In fact, as a local, I haven’t visited so many places in Liguria, my hometown, in Milan, my adoptive city, in London, my favorite, and in  Florence, my current home. A good friend of mine, art historian and passionate to life, always tells me “let’s hire a car and go visit the wanders in the nearby”. It’s true. You don’t have to be in another country or in another region to be a tourist and to make interesting discoveries. You can be a tourist in your city.

Imagine how it would be if people would regularly visit cultural and natural spots in their nearby with the thrilling emotion of the discovery.
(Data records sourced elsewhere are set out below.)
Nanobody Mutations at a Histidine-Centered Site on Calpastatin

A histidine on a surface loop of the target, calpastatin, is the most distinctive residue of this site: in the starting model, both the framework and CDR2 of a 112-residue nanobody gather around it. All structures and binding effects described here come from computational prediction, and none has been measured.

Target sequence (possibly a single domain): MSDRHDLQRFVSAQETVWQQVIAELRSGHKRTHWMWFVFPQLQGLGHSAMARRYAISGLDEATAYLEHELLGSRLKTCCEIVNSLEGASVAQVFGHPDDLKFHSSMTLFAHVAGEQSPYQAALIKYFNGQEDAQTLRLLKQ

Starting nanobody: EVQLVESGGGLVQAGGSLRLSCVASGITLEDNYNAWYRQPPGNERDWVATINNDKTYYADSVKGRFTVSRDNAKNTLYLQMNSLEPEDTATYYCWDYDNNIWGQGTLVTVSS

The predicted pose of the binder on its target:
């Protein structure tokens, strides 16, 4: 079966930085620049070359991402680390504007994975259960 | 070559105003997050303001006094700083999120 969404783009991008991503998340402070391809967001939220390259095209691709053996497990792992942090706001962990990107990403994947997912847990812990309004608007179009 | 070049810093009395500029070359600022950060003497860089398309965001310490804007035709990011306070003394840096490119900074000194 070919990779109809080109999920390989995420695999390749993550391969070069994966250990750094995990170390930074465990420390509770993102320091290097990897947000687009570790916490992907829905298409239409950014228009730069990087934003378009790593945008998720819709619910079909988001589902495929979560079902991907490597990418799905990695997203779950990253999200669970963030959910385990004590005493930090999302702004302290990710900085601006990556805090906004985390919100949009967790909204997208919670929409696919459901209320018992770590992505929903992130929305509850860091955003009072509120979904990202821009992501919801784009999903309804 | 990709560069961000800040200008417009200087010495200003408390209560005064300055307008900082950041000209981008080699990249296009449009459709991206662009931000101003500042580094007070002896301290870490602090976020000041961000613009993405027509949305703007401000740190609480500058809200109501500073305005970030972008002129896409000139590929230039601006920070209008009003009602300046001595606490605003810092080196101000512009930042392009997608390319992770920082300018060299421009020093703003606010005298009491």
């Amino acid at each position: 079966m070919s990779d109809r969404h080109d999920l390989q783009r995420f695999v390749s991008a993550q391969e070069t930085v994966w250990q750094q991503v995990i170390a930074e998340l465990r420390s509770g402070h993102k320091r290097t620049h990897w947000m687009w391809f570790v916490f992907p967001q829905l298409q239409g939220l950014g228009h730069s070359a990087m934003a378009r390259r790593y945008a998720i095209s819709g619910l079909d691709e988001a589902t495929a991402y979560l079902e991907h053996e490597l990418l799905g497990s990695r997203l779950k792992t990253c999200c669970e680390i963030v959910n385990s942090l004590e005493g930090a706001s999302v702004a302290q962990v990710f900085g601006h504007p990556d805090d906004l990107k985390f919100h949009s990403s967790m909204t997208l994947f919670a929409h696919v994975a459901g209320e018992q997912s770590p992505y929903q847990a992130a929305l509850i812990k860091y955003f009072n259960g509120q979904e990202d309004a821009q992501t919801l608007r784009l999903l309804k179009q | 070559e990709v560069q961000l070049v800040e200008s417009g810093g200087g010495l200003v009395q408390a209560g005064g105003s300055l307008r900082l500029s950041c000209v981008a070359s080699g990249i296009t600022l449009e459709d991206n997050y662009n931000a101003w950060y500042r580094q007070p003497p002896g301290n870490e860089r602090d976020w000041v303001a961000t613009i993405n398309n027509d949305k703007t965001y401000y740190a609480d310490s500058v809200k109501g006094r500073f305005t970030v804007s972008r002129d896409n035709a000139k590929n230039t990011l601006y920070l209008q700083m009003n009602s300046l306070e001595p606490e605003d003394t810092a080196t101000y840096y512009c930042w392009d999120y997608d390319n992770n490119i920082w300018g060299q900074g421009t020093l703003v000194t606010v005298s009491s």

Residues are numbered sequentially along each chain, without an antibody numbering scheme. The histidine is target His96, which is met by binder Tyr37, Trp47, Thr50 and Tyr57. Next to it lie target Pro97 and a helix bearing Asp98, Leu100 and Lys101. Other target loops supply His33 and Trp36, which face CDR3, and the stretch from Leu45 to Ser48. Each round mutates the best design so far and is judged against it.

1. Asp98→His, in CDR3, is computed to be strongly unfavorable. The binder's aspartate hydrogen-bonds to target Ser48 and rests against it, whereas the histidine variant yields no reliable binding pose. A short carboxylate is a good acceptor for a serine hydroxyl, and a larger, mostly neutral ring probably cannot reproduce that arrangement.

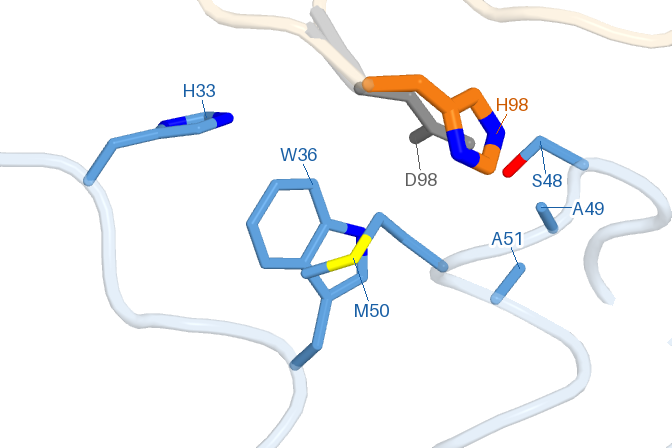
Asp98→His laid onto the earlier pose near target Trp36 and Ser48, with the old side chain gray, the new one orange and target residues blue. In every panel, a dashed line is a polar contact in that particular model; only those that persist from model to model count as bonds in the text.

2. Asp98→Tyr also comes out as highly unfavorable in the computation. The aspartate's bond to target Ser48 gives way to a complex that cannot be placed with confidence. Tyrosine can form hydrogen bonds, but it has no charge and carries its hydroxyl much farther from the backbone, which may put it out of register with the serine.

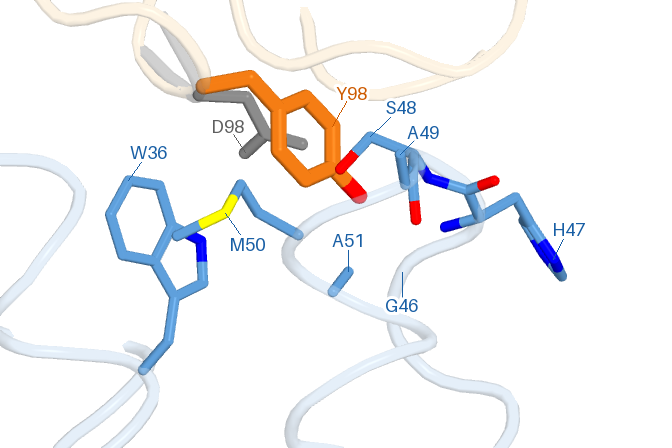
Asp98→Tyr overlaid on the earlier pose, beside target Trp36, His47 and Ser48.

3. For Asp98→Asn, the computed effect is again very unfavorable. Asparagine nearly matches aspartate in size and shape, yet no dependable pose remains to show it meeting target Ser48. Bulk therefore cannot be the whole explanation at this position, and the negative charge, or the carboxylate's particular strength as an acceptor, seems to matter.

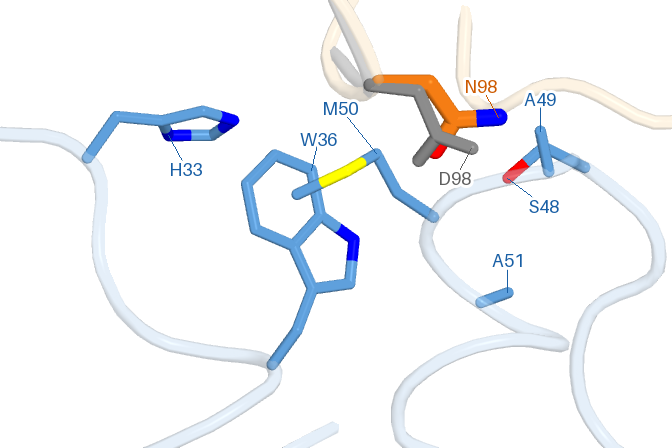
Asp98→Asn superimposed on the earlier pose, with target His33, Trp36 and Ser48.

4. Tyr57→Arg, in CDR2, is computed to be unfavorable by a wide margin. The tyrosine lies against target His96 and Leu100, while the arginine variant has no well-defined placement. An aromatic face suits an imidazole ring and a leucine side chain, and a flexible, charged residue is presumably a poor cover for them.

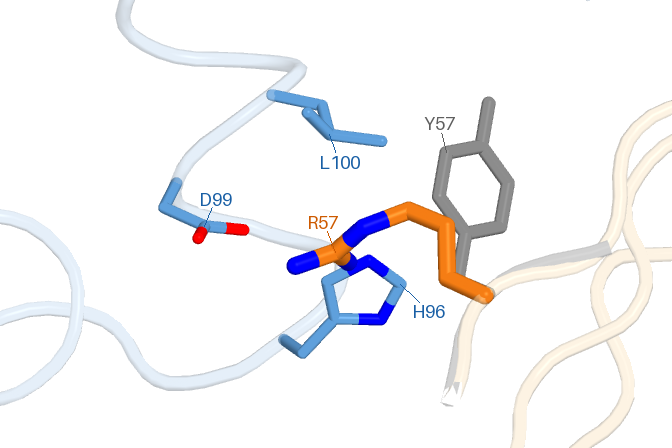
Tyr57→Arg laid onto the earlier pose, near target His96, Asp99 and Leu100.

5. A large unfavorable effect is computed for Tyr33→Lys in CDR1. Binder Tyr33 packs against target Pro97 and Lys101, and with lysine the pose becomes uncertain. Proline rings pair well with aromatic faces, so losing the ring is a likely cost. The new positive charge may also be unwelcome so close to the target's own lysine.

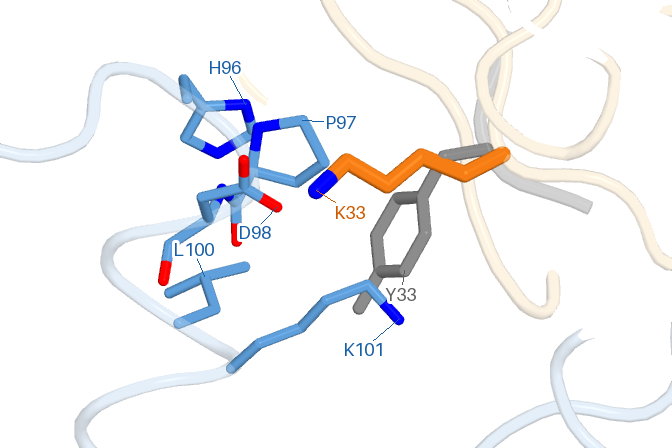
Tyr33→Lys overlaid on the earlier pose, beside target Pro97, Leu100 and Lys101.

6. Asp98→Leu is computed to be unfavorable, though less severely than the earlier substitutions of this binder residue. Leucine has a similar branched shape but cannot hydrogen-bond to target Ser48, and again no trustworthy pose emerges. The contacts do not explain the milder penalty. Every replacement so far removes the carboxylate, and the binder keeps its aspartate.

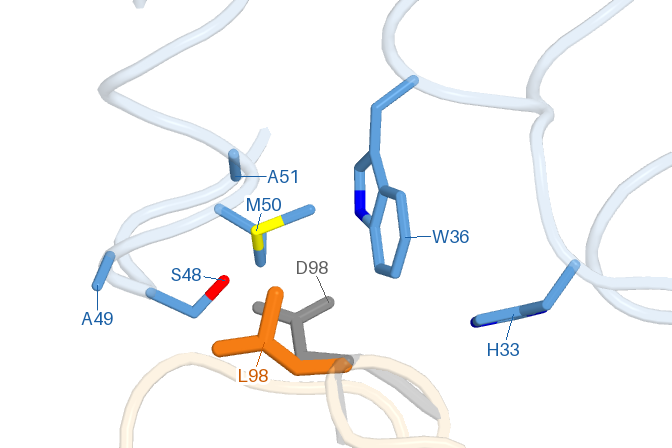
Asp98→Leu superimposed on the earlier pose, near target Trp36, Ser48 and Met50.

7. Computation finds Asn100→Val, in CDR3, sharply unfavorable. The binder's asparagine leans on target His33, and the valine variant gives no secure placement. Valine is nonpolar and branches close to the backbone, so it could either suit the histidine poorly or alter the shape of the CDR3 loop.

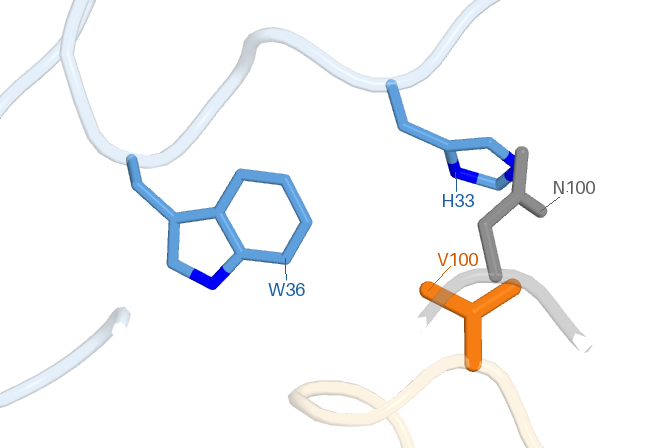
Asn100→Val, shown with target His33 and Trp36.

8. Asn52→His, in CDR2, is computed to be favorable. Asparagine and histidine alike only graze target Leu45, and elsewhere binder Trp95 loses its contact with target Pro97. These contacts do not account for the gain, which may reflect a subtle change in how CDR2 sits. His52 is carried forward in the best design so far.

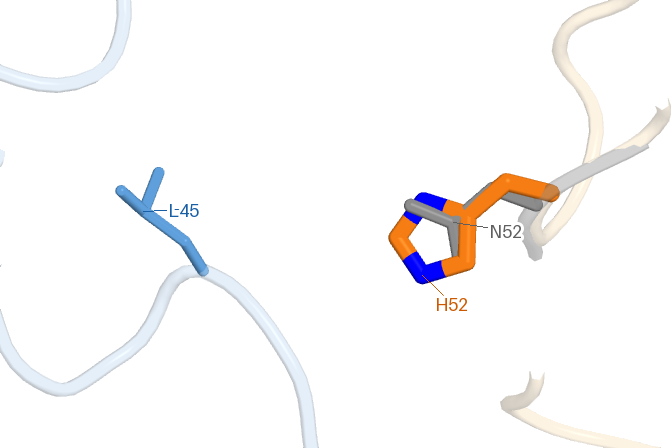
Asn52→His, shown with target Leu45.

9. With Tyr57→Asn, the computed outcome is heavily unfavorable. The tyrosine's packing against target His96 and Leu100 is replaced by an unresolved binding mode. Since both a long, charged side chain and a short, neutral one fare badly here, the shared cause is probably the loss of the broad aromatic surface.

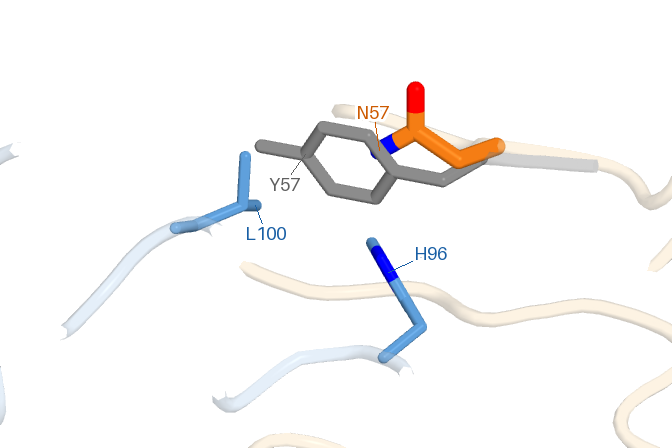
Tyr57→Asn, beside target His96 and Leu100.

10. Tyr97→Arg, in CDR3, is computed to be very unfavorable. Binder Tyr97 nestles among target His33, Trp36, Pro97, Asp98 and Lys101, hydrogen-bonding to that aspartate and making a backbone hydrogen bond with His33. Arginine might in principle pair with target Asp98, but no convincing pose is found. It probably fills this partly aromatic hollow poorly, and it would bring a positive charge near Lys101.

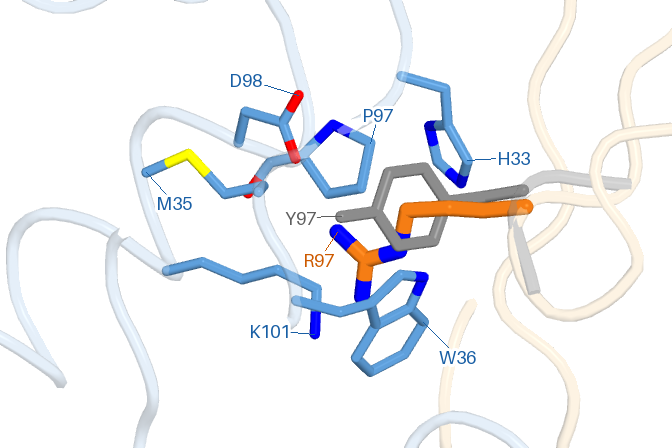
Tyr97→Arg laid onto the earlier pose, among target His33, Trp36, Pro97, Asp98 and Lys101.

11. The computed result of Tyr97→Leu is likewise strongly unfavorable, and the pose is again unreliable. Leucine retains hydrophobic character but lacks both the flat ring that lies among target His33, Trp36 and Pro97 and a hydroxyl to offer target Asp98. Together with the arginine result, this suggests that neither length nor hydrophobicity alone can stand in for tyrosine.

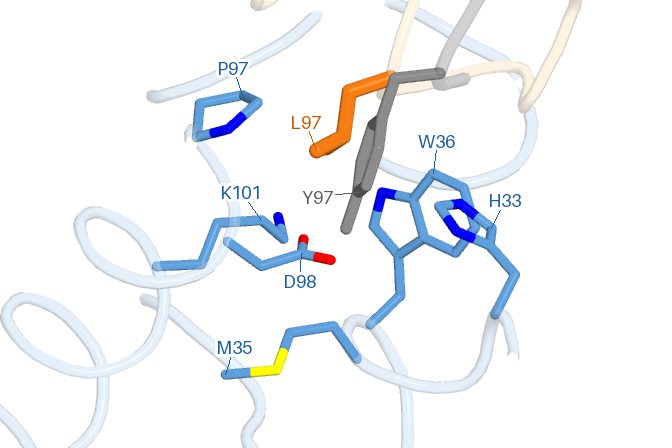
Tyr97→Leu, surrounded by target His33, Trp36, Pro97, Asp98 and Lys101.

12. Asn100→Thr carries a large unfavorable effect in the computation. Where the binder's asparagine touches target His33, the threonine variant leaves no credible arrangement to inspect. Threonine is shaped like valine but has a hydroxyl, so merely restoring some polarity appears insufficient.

If we look at our natural and cultural heritage with the same respect and wonder of a tourist (a good one), we would be more likely to preserve it. Heritage is the beauty, enthusiasm is the key. My key.

Now I’m moving to Sydney (Australia) and I’ll be a sort of tourist that tries to become local around there. I’ll do my best, stay tuned.
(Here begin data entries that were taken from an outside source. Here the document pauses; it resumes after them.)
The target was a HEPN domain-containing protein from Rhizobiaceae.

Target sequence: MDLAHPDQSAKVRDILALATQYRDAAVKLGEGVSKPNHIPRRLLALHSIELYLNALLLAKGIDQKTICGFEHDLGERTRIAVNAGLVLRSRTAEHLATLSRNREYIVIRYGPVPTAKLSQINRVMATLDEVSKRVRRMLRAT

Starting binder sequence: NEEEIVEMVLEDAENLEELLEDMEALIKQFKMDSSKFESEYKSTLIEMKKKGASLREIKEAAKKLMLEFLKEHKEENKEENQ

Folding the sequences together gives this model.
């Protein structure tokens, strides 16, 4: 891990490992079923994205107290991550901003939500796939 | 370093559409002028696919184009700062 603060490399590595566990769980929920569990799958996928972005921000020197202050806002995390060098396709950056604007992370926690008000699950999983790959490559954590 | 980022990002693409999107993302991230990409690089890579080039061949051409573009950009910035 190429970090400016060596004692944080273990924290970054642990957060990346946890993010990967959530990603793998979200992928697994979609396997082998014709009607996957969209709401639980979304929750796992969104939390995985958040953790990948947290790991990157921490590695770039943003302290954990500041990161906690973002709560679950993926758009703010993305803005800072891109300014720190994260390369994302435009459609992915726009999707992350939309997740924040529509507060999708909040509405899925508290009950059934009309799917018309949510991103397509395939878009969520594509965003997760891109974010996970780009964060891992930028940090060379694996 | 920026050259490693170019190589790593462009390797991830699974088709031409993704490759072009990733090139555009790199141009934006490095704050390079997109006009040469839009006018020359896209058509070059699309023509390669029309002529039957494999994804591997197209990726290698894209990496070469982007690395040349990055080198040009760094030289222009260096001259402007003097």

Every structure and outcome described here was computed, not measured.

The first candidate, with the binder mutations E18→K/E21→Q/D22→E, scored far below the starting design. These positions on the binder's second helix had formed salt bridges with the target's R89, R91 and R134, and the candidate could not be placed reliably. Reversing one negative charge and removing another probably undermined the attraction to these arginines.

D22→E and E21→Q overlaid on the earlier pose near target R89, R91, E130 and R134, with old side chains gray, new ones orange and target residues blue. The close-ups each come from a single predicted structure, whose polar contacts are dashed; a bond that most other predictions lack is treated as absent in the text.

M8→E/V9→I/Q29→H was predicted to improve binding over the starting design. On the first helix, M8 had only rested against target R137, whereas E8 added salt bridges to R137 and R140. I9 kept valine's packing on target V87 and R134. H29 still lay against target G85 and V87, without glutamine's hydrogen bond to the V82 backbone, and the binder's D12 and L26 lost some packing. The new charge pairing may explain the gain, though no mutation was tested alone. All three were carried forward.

The wanderer approach to culture


Why are we so happy and engaged with cultural heritage when we are traveling and we are so unresponsive when we are at home?

Concentrated in our everyday buzz, we live floating in a timeless and placeless bubble. Have you ever seen a tourist staring in front of a building that you walk through every day without even noticing its uniqueness? As they wander with exploring eyes, they make discoveries and appreciate every detail. Instead, when we are familiar with things, we don’t value them. Especially in Italy, we are so used to see statues and pieces of art, that we don’t care. But what if we change this approach?

We need to wear the wanderer’s glasses. In every travel guide, the top tourist attractions are museums, statues, buildings, squares, parks. Beyond being an extraordinary opportunity to experience beauty and diversity, seeing those items creates emotional responses that would leave the person with a memory – and hopefully some knowledge about the past and culture of the place – that will last over time. Moreover, such feelings aroused will facilitate emotional purchases and, ultimately, will bring money. It’s easy to understand why cultural policies of museums and municipalities mostly concentrate their actions on touristic offer. Nevertheless, we need to do something to prevent the worrying disneyization of historic city centers (see “The Disneyization of society” by sociologist Alan Bryman – maybe I’ll write another post on this). And we don’t really want to end up with the most beautiful urban areas in the world transformed in luna parks for tourists, right? Look at Florence, for example. People living in the historic city center hate tourists and avoid the most crowded areas, meaning a very large part of the old city and, of course, museums.


Statistics say, museums are mostly attended by tourists and one of the challenges of every cultural institution today is to attract residents, people who don’t even think of those institutions as places to go. What if we design inclusive cultural offers that change this perspective? What if we rethink the way knowledge is seen outside schools? What if we shape intriguing experiences that would invite people to actively participate?

We need a multidisciplinary approach and new professionals to make museums and cultural institutions a real service for the community. A place where everyone can share culture, learn something new, make friends, feed his brain, feel amazement and, therefore, come back to.

Amazement will make us wanderers in our cities.